If you could travel into space, where would you want to go and why?

Since I was about 15, I have dreamed of being the first Woman to go to the Moon. It won't be me, but I'm very excited that NASA has pledged to send the first woman to the moon by 2024. 

What do you think still needs to be discovered about space, the galaxies or the night sky?

The great thing about our universe is that there is so much still to discover! For example, we only understand what 4% of space is made from. The other 96% is completely out of our grasp. We don't know how the universe will end, or if it will ever end at all. We are yet to learn how life began on Earth and whether we are alone in the universe. So many mysteries are yet to explore. 

Please describe a day in the life of an astrophysicist

Astrophysics is a wonderful pursuit.
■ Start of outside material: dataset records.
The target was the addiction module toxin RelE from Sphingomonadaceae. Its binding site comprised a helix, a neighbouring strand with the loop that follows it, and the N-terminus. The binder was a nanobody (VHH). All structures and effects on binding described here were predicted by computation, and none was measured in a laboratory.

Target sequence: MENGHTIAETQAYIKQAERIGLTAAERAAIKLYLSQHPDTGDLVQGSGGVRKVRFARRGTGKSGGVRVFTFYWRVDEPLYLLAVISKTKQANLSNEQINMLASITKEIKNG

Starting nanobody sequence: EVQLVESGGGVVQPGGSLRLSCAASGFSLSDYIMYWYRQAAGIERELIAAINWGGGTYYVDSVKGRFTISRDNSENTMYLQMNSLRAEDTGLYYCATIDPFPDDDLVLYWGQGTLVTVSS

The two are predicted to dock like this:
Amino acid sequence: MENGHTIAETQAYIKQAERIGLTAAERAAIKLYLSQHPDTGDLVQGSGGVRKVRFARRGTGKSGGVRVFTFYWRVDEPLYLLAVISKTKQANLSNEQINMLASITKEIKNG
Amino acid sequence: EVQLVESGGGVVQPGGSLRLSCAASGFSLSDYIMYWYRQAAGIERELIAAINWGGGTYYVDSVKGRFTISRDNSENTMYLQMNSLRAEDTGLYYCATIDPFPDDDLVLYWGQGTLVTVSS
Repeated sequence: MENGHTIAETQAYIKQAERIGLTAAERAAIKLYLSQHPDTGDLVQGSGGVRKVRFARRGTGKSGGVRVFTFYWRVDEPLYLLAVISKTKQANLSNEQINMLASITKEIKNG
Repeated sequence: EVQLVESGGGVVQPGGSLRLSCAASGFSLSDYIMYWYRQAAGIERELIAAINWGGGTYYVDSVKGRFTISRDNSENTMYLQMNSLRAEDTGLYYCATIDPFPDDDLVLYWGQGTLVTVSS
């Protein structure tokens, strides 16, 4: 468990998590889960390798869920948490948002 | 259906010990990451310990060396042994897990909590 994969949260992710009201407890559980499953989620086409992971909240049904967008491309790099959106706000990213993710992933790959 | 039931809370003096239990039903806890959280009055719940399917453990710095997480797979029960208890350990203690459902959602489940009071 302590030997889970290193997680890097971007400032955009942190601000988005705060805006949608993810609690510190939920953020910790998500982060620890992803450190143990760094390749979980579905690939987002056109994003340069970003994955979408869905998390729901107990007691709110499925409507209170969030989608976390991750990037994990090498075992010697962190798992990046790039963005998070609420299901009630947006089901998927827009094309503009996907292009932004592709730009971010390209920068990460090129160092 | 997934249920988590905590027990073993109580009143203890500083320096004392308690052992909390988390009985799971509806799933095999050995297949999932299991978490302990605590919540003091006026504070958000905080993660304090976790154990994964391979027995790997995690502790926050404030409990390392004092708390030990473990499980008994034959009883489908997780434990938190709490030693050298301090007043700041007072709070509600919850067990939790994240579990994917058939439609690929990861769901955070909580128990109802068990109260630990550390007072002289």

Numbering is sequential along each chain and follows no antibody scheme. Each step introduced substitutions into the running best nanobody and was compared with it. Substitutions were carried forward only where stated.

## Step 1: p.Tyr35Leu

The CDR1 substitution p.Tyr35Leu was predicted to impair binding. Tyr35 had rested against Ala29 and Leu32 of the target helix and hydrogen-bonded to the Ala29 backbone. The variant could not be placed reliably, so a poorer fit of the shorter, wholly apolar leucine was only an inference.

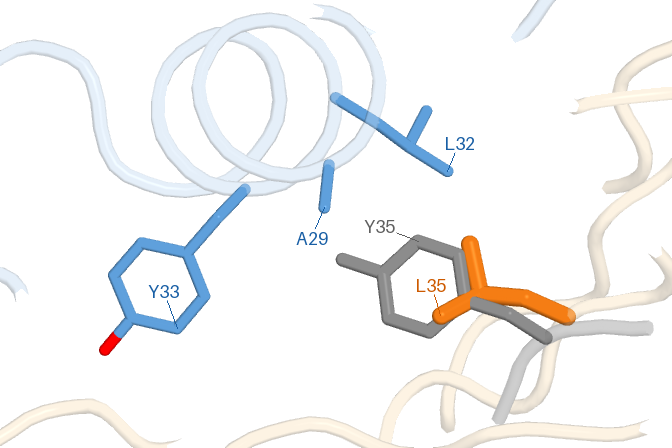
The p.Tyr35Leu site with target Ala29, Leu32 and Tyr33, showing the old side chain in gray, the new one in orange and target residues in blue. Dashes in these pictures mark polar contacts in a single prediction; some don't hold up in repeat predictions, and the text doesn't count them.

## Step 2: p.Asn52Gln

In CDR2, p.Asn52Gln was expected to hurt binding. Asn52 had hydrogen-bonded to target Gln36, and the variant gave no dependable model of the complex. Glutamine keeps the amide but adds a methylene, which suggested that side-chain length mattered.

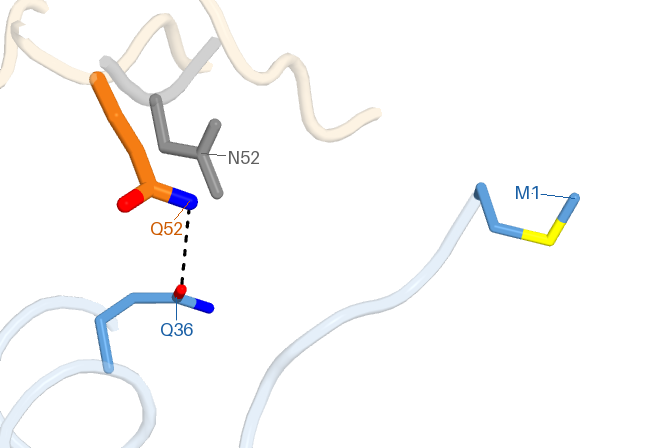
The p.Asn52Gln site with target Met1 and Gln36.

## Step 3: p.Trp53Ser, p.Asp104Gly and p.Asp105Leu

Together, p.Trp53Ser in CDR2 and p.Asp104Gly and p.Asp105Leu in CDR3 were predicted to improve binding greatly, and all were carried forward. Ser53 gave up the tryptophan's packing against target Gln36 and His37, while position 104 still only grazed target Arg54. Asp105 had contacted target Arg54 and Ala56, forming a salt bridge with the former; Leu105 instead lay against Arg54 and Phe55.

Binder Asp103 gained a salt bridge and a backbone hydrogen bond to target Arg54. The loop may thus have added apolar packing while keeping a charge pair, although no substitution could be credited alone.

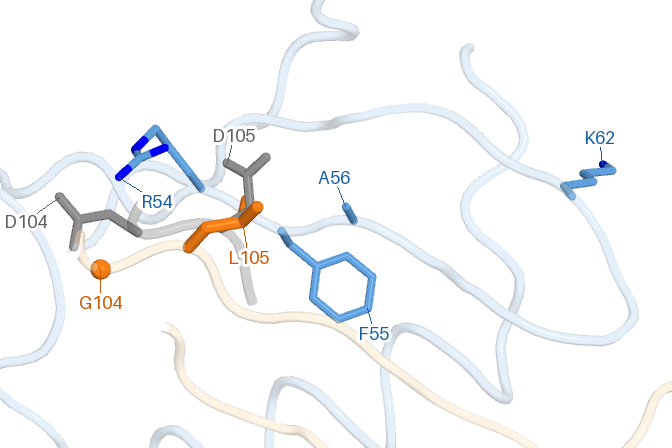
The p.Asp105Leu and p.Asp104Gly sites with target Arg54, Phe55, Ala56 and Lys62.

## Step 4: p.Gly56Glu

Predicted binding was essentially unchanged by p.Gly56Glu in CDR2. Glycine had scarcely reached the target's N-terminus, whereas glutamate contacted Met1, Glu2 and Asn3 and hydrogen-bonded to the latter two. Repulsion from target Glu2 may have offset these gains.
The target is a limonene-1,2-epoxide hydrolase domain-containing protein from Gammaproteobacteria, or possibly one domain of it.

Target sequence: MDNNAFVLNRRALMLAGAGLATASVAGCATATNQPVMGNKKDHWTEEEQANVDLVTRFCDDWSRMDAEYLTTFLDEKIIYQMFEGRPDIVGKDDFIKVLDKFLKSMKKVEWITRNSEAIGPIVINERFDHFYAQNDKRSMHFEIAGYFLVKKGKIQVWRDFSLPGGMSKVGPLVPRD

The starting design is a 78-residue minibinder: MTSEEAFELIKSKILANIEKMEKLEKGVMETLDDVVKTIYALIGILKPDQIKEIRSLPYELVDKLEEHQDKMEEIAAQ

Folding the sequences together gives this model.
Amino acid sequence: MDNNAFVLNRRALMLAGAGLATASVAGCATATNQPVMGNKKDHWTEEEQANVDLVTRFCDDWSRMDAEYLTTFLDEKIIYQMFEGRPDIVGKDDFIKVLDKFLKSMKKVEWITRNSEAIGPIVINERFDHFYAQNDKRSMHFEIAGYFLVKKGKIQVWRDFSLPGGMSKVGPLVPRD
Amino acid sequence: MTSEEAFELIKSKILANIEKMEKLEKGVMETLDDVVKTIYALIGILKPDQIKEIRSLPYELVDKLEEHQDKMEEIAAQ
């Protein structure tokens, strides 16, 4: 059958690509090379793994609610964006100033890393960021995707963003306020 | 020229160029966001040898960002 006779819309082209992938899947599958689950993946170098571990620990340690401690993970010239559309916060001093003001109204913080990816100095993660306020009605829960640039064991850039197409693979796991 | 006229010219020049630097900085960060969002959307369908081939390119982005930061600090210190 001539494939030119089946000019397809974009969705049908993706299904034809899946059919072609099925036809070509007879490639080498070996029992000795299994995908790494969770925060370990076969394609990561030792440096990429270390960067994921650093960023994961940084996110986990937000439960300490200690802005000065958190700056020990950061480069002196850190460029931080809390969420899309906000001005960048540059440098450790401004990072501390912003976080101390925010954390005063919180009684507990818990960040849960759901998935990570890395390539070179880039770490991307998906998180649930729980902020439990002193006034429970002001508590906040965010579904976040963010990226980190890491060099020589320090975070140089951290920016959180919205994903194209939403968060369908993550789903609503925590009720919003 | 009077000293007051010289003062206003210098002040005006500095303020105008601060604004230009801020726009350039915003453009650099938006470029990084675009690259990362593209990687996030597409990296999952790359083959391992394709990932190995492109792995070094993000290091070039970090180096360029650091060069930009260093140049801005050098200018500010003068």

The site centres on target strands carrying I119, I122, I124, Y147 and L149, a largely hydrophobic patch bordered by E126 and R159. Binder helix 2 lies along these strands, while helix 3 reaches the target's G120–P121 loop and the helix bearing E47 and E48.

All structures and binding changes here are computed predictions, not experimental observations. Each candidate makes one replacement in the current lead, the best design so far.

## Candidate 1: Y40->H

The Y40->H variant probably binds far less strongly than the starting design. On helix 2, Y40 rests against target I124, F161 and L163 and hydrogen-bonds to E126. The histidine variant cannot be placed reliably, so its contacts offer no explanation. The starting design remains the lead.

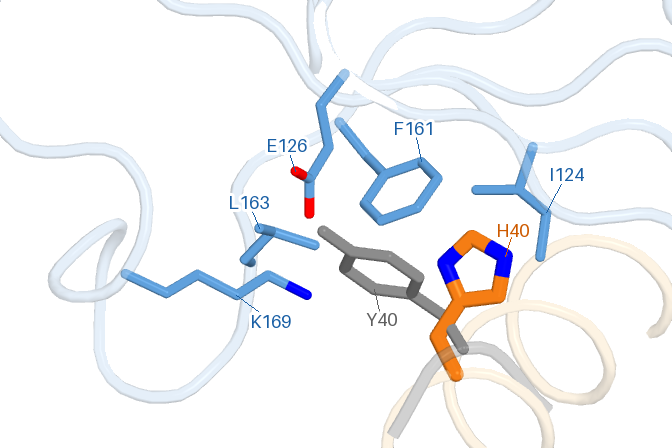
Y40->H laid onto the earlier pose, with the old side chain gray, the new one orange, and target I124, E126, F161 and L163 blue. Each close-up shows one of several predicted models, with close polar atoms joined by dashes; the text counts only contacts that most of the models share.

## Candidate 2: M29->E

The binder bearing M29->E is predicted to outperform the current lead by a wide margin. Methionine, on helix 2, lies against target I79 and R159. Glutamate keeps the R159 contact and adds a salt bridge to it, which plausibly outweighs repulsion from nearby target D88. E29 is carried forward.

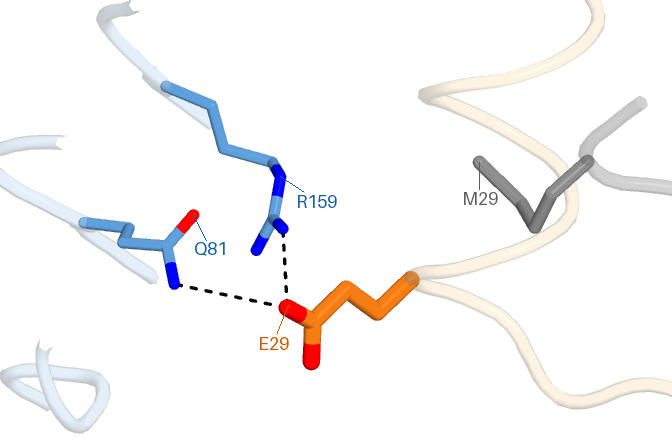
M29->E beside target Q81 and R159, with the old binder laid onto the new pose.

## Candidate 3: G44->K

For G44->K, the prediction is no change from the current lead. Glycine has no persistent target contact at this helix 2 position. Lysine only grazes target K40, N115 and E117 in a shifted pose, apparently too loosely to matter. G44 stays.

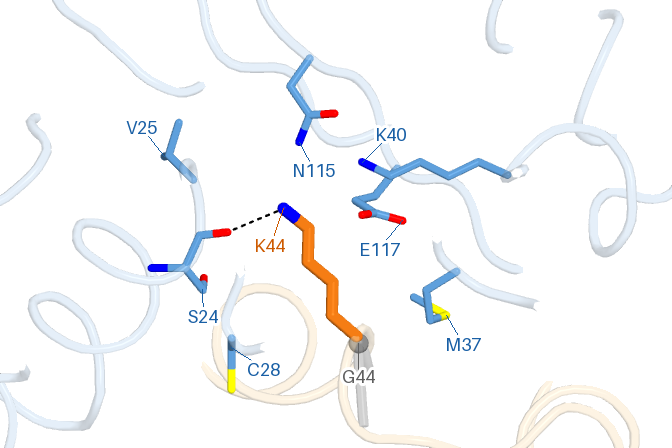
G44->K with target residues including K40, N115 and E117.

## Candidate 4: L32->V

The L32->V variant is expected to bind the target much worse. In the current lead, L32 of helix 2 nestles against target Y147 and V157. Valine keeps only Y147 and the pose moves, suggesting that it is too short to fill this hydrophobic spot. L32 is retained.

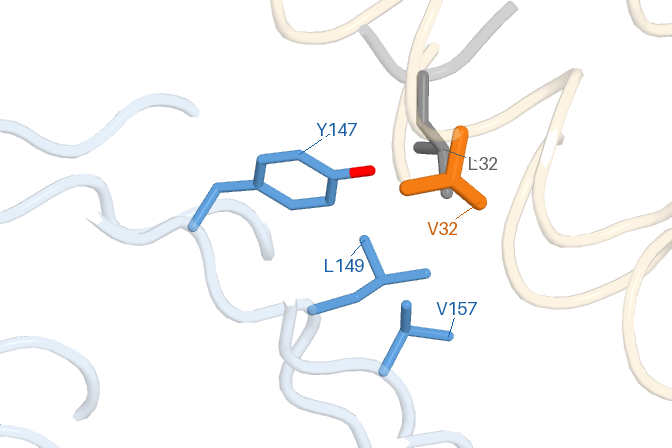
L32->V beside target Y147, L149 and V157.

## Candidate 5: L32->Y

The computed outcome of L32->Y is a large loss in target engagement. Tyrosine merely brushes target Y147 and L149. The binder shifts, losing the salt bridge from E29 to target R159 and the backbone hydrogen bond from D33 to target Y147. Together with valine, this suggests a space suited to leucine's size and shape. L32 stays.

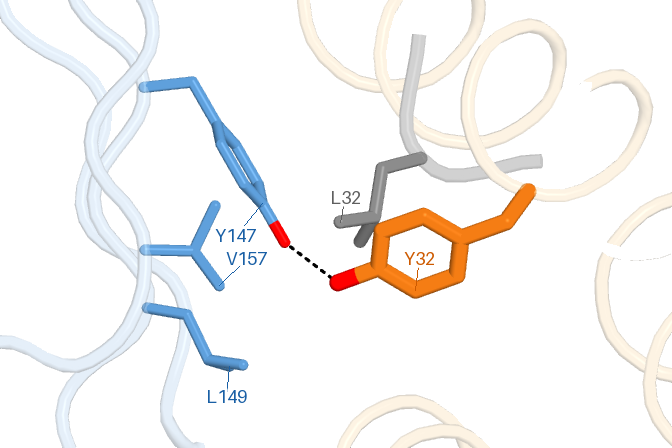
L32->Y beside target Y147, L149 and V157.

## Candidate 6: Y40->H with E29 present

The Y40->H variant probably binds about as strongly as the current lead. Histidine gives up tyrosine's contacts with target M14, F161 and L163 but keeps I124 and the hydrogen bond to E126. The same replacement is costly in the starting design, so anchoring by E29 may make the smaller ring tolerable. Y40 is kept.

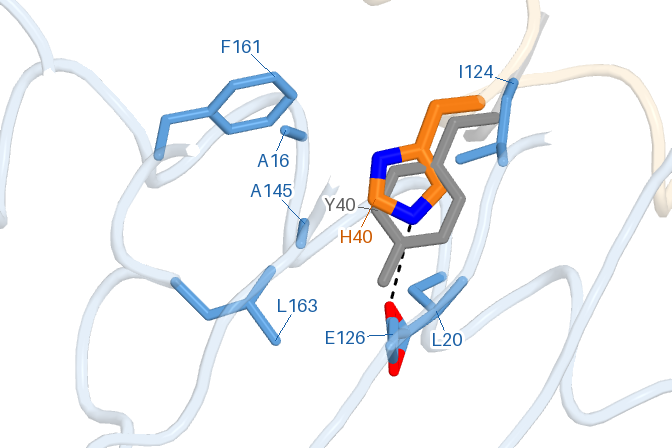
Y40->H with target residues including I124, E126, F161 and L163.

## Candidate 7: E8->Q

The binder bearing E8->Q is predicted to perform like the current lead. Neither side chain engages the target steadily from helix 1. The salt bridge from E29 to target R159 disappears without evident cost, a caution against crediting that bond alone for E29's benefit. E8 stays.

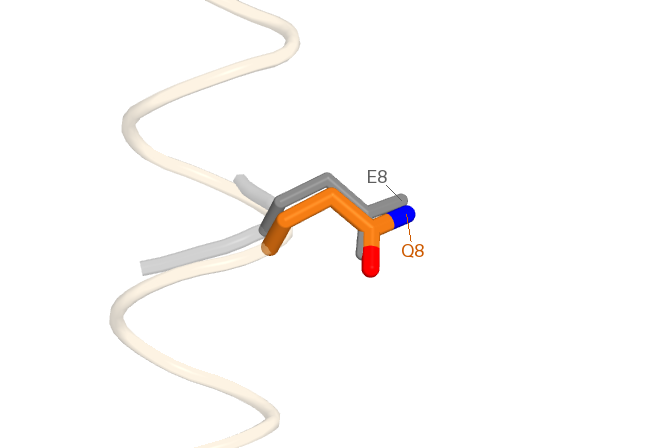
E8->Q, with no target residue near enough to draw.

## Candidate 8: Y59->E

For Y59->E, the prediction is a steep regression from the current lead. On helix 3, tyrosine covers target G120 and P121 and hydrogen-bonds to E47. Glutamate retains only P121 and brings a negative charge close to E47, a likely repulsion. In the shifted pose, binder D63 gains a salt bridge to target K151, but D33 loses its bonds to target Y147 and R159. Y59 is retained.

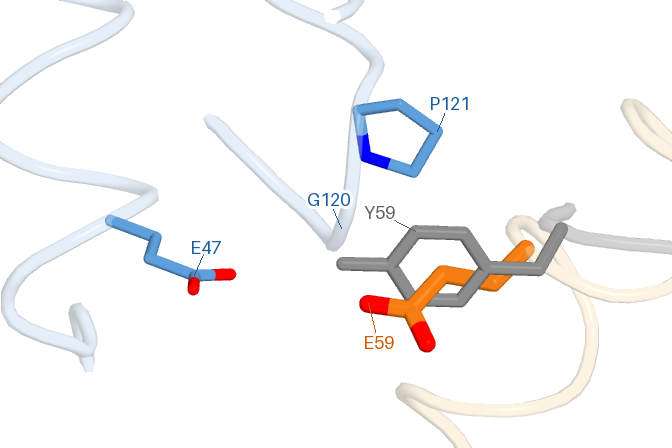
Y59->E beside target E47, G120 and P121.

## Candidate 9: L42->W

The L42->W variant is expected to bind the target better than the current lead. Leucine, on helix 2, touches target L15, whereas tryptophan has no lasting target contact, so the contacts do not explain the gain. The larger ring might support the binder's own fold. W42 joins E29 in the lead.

On a typical day I might work with a team of scientists on a scientific problem or make pictures of the sky from information I have gathered from telescopes. I'd read the latest astronomy research and see what other people are discovering, to get new ideas. I might travel to a conference or a telescope in a far-flung region of the world or share my results by writing a scientific report or speaking to fellow scientists about my latest discovery. Then I might work with students and help the next generation of scientists learn and grow in their discoveries. 

What do you think kids will get most out of reading your new book?

Under the Stars: Astrophysics for Bedtime is all about cultivating a sense of wonder and exploration in young children. The illustrations are designed so that every child can see a role model who looks like them. It is so important for girls and boys to engage enthusiastically in science, technology, engineering and maths subjects so that we can build a future designed by everyone that serves the needs of society.

Parents get an opportunity to read fascinating stories about space to their children and help stimulate their curiosity at the same time. As kids get older, they will get a bit of peace and quiet as children get engrossed in reading the book themselves! Older primary-aged kids will love reading the stories again and again, each time learning something new. And don't tell the kids - but this book is also for the grown-ups too! You can have a sneaky read once the littlies have gone to sleep. Learning is a life-long joy after all.  

Please feel free to share any amazing stories or anecdotes about writing this book if you have any!

Writing Under the Stars was a labour of love. Since I work full-time, I did my writing at night, dreaming up stories and crafting the book from my bed. I think that writing at night helped create the dreamy 'astrophysics for bedtime' vibe of the book.  

About the author

Astronomer and Australian Government Women in STEM Ambassador. Professor Lisa Harvey-Smith is an award-winning astrophysicist with a talent for making the secrets of the universe accessible to all. She has spent 15 years conducting astrophysics research at universities and research institutes across the world.